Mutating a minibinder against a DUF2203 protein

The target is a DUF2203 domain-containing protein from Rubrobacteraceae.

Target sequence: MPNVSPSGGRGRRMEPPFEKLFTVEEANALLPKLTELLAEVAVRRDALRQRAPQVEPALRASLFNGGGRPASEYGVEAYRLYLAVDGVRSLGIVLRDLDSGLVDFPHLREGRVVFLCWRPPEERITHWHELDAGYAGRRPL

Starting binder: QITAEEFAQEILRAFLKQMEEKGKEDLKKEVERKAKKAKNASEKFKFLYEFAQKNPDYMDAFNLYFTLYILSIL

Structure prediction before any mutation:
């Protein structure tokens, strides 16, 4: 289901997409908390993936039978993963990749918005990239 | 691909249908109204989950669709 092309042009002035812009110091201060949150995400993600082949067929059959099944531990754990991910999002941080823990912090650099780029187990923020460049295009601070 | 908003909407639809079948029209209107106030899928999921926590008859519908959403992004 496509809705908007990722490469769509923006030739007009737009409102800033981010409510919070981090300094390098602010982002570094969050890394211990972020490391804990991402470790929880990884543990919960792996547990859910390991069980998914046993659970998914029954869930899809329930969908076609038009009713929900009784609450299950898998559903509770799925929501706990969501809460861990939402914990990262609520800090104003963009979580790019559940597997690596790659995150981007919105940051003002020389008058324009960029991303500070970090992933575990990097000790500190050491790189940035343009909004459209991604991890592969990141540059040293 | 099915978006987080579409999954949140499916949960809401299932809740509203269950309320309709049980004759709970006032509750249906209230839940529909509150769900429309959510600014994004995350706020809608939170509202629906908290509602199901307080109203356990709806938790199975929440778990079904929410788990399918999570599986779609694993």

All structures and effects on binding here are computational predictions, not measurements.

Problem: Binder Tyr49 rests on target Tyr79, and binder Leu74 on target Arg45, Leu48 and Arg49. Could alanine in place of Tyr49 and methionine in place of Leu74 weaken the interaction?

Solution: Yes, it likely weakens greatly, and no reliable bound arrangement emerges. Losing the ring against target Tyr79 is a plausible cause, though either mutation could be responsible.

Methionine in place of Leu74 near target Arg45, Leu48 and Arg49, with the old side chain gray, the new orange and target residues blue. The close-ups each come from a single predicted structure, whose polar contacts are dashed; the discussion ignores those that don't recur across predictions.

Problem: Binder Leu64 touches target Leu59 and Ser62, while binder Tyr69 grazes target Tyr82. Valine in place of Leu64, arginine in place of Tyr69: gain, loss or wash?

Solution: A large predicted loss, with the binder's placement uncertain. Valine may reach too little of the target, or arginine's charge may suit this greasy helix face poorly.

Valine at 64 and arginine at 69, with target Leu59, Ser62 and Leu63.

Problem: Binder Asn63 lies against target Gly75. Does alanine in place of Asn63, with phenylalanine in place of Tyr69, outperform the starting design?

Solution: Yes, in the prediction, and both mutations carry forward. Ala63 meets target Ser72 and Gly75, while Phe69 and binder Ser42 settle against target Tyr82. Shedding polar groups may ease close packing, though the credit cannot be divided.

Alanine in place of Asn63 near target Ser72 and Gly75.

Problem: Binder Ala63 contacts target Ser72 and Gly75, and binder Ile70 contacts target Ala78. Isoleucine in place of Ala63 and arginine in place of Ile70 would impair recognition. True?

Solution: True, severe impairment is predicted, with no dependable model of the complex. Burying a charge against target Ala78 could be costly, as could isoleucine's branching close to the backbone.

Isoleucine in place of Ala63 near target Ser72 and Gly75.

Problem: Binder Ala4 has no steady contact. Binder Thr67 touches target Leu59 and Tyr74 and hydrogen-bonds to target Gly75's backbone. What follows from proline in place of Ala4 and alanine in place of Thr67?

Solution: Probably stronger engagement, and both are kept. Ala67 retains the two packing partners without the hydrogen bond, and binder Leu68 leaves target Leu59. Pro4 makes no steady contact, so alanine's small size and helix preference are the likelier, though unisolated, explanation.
---
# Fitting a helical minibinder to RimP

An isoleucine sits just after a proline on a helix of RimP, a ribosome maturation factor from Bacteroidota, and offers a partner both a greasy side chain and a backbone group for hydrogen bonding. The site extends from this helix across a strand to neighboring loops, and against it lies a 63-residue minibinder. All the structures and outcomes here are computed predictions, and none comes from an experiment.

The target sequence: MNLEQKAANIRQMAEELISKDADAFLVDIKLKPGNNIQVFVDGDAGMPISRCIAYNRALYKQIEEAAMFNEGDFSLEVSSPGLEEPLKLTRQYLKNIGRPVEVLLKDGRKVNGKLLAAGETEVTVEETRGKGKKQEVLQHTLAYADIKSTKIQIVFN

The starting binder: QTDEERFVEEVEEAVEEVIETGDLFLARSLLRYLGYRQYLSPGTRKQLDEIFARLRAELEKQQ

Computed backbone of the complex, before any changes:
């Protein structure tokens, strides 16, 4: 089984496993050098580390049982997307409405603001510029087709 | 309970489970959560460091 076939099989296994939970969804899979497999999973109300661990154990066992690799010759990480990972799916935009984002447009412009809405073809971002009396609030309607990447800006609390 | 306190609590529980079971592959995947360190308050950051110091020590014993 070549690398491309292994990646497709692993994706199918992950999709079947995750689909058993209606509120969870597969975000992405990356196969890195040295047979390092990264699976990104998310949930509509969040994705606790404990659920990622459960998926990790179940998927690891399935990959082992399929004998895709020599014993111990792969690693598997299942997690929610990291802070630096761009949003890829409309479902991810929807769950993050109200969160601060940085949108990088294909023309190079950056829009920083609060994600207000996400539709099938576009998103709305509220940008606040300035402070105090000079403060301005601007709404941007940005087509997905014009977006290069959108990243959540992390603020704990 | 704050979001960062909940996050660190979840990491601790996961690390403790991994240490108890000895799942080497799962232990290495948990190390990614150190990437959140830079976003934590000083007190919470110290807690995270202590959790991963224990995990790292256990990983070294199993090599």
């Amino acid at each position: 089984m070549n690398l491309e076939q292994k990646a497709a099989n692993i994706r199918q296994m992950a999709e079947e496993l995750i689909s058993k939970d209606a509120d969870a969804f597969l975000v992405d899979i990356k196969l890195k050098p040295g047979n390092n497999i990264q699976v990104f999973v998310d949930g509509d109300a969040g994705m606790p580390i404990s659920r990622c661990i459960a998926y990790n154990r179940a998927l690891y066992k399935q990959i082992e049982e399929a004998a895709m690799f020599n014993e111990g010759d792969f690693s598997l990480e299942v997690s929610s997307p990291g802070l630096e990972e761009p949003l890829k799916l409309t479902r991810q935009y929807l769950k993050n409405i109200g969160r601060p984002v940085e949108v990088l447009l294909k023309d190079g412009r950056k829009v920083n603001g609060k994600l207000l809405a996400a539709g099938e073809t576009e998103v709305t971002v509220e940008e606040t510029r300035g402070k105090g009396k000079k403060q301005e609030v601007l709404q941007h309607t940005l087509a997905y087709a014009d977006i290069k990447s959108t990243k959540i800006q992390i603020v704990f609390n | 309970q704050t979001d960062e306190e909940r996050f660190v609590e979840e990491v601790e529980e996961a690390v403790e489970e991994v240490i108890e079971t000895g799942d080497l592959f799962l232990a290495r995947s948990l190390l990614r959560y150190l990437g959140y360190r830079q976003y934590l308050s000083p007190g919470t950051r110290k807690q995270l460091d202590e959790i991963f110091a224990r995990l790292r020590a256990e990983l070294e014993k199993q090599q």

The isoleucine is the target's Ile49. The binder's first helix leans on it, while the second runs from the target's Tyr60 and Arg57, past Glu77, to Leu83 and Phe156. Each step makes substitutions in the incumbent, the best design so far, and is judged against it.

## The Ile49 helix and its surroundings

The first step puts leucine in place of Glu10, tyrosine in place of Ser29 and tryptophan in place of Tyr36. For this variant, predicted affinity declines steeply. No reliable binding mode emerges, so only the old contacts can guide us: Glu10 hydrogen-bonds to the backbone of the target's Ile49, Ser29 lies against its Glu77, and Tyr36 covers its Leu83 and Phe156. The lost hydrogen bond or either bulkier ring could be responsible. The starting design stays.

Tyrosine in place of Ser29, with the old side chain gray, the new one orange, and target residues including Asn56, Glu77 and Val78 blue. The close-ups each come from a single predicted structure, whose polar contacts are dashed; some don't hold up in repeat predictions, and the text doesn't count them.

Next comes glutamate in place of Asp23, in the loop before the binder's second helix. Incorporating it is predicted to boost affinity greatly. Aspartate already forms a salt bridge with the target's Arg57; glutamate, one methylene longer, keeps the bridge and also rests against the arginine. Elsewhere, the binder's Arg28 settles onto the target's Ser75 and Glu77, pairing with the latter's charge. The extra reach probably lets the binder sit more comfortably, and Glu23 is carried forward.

Task details ▸
Wherever the string "complex" appears in the entries above, return the line it appears on.

Result for this task ▸
Solution: True, severe impairment is predicted, with no dependable model of the complex. Burying a charge against target Ala78 could be costly, as could isoleucine's branching close to the backbone.
Computed backbone of the complex, before any changes:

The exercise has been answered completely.